EXERCISE GOAL :: All lines from the start of the listing below through the line containing "Our target is" are to be written out again exactly, and no others.

SOURCE MATERIAL ::
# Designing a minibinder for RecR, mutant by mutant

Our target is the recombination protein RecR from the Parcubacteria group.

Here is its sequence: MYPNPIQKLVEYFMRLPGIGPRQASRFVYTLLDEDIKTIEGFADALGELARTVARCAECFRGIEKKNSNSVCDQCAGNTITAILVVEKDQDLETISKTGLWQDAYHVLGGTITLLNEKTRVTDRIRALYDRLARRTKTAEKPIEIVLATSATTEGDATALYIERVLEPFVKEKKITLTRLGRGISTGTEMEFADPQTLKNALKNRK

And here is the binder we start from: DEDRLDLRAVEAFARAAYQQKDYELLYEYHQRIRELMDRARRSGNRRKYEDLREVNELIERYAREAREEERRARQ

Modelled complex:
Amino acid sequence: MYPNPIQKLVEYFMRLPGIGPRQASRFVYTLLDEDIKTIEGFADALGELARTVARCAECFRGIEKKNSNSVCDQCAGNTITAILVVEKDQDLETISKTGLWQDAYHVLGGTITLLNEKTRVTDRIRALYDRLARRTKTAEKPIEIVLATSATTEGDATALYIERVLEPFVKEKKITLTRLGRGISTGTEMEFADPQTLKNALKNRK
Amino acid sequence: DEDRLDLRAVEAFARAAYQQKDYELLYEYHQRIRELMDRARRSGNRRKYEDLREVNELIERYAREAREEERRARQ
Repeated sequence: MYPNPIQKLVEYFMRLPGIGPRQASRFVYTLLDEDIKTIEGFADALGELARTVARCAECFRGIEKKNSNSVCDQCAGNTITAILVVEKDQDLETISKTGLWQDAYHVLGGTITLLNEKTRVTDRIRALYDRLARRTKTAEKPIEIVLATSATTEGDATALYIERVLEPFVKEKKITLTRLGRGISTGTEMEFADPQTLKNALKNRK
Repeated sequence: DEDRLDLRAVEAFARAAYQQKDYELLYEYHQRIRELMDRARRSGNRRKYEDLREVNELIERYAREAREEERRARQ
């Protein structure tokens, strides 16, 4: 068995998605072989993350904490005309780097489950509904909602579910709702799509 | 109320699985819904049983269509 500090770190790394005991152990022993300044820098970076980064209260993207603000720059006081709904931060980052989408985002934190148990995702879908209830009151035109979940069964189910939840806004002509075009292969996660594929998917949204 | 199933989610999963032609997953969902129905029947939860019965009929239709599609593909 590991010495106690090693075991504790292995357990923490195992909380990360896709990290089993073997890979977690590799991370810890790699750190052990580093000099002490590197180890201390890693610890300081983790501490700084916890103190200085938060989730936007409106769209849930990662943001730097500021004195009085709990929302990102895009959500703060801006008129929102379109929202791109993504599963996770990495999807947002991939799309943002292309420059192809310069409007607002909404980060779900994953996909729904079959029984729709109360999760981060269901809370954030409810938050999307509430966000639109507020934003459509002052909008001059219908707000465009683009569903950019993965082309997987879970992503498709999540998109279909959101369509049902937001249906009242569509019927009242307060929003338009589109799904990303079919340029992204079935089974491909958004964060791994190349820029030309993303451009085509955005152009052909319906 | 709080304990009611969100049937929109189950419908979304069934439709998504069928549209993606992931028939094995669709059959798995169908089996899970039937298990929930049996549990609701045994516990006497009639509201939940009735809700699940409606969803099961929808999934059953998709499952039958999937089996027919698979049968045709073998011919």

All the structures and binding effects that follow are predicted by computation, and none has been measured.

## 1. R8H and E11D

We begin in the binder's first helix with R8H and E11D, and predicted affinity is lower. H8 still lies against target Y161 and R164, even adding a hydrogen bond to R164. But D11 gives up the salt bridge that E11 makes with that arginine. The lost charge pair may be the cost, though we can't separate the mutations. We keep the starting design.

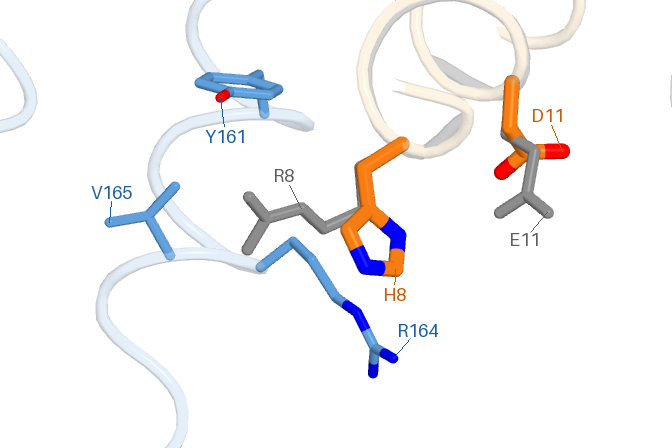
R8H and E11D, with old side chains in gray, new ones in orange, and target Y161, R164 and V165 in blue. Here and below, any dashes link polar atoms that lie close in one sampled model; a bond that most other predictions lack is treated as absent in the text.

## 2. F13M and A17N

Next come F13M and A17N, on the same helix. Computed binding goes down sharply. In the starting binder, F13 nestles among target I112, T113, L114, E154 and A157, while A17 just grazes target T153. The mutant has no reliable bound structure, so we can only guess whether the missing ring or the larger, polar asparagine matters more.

RESPONSE FOR THIS EXERCISE ::
# Designing a minibinder for RecR, mutant by mutant

Our target is the recombination protein RecR from the Parcubacteria group.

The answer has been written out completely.